Wenancjusz Szuster / Łódź Film Commission
- Moniuszki Street, the YMCA Poland building, outdoor location and interiors, the place where Strzemiński's students exhibited their works (demolished by communist Secret Service's officers).
- Kilińskiego Street (on the corner of Włókiennicza Street), the butcher's shop.
- Włókiennicza Street (on the corner of Kilińskiego Street), the paint shop.
- Włókiennicza Street (on the corner of Kilińskiego Street, facing the paint shop), shop window of the clothes shop, built decoration.
- Włókiennicza Street, the yard from Wschodnia Street, the yard and gate of Strzemiński's house and balcony in one of the scenes.
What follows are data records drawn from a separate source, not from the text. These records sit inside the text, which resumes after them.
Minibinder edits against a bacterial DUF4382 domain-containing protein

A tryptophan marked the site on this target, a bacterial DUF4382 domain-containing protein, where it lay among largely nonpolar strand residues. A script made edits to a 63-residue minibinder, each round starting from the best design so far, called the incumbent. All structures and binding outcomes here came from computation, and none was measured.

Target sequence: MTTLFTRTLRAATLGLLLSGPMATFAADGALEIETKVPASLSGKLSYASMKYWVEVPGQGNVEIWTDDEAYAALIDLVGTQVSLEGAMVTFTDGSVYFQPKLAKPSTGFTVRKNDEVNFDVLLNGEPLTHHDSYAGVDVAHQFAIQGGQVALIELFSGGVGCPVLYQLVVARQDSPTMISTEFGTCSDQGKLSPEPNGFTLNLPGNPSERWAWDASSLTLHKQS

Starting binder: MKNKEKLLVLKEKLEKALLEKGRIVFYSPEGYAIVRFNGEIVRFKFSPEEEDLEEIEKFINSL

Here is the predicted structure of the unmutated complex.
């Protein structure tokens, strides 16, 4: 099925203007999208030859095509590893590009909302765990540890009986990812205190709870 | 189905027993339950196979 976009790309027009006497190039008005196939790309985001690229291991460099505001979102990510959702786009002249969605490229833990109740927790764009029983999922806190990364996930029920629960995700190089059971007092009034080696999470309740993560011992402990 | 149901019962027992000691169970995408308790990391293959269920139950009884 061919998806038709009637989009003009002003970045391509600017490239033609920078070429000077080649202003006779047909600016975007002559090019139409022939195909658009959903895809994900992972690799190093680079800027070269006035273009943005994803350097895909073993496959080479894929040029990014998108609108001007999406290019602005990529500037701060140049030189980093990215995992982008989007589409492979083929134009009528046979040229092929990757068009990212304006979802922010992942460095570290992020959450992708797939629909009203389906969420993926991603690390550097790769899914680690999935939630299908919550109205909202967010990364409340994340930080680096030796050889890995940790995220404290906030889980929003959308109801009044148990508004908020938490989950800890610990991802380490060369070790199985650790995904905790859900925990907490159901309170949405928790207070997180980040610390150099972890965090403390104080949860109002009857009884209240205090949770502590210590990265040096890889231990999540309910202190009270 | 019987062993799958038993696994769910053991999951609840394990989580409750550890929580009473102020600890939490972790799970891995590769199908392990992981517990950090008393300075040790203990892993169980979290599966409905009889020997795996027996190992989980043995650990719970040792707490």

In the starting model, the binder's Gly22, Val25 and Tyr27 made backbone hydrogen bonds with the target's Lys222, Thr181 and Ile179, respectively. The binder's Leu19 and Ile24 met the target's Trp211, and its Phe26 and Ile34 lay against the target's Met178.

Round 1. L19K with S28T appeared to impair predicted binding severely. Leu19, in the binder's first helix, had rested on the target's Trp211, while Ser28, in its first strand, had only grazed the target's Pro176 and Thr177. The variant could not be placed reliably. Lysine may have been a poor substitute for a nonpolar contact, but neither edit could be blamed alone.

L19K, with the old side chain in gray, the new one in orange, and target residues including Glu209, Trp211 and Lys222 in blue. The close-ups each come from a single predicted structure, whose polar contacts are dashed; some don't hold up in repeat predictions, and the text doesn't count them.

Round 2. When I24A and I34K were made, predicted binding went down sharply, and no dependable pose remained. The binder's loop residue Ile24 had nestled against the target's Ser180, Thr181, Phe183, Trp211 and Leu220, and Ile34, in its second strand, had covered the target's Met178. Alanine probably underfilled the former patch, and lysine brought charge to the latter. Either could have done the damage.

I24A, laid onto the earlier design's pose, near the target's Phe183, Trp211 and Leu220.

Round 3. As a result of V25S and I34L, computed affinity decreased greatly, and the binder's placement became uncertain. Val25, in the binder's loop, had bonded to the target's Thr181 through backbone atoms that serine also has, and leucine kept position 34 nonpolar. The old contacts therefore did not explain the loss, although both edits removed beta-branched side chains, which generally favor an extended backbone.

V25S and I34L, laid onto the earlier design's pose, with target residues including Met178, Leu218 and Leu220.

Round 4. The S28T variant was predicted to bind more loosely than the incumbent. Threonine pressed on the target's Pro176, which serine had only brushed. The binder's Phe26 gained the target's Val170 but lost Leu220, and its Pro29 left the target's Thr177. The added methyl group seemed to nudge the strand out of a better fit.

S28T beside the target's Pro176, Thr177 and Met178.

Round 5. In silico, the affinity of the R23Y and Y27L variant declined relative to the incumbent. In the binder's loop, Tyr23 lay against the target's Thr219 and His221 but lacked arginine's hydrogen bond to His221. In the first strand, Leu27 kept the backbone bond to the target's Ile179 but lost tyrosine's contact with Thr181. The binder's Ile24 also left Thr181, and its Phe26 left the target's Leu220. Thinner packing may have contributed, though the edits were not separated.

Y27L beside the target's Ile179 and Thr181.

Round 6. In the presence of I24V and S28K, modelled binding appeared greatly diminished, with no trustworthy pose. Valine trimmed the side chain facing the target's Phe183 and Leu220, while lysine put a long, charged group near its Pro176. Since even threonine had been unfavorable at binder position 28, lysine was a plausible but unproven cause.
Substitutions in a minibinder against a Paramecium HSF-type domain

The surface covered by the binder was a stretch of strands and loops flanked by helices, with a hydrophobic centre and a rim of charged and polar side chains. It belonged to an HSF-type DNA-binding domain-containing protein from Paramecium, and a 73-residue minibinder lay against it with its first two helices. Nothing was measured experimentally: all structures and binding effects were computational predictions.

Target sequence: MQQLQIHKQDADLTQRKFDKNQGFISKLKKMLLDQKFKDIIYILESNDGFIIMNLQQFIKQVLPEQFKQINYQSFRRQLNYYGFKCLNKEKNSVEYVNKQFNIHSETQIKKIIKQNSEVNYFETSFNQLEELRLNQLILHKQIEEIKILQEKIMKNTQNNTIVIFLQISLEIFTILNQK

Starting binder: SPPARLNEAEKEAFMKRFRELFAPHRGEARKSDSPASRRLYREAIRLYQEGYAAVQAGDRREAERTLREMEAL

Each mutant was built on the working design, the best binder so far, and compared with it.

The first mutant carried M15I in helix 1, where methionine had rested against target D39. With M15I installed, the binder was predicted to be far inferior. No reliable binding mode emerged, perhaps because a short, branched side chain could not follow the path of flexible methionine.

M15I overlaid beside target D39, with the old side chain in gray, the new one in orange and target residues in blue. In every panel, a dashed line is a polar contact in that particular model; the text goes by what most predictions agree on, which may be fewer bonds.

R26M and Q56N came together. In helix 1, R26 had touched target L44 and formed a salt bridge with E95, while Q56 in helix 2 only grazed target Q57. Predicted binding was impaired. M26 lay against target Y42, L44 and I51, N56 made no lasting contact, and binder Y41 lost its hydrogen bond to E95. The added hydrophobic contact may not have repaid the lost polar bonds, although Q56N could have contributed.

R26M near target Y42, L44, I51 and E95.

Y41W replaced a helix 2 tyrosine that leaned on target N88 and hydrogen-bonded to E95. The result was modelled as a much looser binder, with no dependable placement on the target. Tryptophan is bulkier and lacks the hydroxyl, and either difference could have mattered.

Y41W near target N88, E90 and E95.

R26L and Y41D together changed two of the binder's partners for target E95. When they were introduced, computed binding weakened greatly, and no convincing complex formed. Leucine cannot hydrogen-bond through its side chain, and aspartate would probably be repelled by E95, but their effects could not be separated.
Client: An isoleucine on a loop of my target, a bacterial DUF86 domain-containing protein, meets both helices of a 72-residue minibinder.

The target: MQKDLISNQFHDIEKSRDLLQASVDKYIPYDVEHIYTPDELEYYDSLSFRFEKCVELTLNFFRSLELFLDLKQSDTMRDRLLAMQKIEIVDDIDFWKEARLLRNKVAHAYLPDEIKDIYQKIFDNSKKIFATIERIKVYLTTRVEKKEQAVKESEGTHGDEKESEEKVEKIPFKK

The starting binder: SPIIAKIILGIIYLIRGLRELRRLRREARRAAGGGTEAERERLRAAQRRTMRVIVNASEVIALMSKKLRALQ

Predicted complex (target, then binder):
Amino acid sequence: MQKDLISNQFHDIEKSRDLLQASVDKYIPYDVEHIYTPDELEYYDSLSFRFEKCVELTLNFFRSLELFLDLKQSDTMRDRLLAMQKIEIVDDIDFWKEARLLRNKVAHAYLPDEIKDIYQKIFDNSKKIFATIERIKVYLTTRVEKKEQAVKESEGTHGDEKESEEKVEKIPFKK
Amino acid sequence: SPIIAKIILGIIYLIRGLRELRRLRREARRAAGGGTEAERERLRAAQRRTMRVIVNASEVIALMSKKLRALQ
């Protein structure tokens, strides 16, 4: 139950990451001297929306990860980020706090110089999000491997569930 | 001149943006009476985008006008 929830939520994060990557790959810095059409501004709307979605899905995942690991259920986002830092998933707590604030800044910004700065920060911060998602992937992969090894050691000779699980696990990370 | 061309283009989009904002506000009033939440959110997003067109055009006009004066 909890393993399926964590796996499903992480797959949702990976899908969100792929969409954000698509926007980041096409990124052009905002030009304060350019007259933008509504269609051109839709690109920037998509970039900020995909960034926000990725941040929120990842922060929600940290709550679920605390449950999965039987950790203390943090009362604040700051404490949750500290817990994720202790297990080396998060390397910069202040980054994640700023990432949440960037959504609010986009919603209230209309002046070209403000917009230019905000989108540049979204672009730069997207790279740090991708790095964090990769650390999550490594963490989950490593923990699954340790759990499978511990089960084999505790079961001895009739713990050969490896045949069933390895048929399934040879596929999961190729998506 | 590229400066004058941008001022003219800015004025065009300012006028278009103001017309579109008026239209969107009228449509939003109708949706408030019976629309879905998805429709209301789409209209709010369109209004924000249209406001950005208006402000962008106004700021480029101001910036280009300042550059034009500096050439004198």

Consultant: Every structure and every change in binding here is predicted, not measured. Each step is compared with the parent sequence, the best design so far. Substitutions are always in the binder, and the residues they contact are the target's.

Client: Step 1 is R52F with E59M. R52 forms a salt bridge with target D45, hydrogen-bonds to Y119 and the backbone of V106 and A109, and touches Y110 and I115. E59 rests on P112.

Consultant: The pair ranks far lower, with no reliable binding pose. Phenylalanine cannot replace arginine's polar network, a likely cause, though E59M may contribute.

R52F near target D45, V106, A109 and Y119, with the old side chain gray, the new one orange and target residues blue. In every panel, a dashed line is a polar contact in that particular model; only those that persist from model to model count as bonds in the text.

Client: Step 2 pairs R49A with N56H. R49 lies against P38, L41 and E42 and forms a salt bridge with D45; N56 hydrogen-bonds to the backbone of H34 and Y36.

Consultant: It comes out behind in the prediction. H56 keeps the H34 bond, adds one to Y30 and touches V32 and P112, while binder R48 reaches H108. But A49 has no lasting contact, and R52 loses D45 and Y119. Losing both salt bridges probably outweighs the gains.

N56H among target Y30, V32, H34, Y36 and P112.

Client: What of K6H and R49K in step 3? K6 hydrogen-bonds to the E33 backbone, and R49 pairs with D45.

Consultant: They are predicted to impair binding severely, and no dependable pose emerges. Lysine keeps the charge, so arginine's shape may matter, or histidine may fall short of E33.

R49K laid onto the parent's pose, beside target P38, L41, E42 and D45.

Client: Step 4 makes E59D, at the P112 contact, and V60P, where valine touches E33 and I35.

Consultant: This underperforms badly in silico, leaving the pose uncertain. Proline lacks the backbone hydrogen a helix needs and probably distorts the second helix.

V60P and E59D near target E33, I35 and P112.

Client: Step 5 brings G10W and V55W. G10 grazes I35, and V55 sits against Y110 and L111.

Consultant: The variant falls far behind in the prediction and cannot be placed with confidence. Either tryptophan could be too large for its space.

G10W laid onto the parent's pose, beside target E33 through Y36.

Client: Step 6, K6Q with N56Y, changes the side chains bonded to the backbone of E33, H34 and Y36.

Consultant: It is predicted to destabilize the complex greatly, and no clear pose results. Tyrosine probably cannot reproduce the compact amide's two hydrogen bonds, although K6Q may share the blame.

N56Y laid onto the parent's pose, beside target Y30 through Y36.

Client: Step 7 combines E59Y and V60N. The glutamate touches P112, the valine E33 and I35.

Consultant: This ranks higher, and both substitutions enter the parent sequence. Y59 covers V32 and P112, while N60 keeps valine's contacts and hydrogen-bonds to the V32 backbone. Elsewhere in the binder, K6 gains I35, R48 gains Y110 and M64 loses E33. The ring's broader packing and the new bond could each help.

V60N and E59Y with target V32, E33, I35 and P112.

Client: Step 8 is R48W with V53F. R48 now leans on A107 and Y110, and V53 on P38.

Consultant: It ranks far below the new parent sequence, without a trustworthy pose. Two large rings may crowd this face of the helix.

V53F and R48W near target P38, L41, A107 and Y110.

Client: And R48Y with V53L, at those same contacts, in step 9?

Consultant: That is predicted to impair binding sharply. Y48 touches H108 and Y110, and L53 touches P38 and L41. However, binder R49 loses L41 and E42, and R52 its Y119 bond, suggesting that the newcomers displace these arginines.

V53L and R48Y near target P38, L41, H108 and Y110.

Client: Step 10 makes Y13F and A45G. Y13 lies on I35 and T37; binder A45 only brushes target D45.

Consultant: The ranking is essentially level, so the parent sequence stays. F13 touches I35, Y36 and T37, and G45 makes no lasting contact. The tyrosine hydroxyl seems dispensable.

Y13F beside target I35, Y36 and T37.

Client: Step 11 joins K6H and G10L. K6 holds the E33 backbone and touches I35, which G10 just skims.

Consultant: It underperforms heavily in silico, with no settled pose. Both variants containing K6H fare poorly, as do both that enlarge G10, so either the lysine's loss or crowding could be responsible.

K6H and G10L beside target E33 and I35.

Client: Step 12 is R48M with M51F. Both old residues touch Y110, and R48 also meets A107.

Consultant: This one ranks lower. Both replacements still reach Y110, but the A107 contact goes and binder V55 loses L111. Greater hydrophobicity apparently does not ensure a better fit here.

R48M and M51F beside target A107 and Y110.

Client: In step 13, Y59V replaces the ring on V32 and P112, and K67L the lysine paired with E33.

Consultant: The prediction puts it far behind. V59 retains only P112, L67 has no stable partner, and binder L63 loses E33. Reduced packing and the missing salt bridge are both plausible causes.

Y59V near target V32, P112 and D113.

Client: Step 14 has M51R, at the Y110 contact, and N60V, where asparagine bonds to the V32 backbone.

- Włókiennicza Street, the parade of May 1st.
- Próchnika Street (on the corner of Żeromskiego Street), outdoor location, the Strzemińskis' tenement house, onto which a large banner with the image of Joseph Stalin is being hauled.
- Gdańska Street (on the corner of Więckowskiego Street), outdoor location, the Museum of Art, Strzemiński and Nika go there to deposit paintings to safeguard them against destruction.
- Wólczańska Street (on the corner of Zielona Street), the Higher School of Arts, Strzemiński leaves the school with his students after his lecture is cancelled.
- 17th Roosevelta Street, outdoor location, the headquarters of Polish Stage Artists' Association.
- Tymienieckiego Street, outdoor location, Nika runs to the hospital to visit her mother.
- The Tatry Cinema, outdoor location and interiors, Strzemiński and Nika in the cinema and in front of the building.
- Wi-Ma, outdoor location, seamstresses leave the factory, Strzemiński falls down.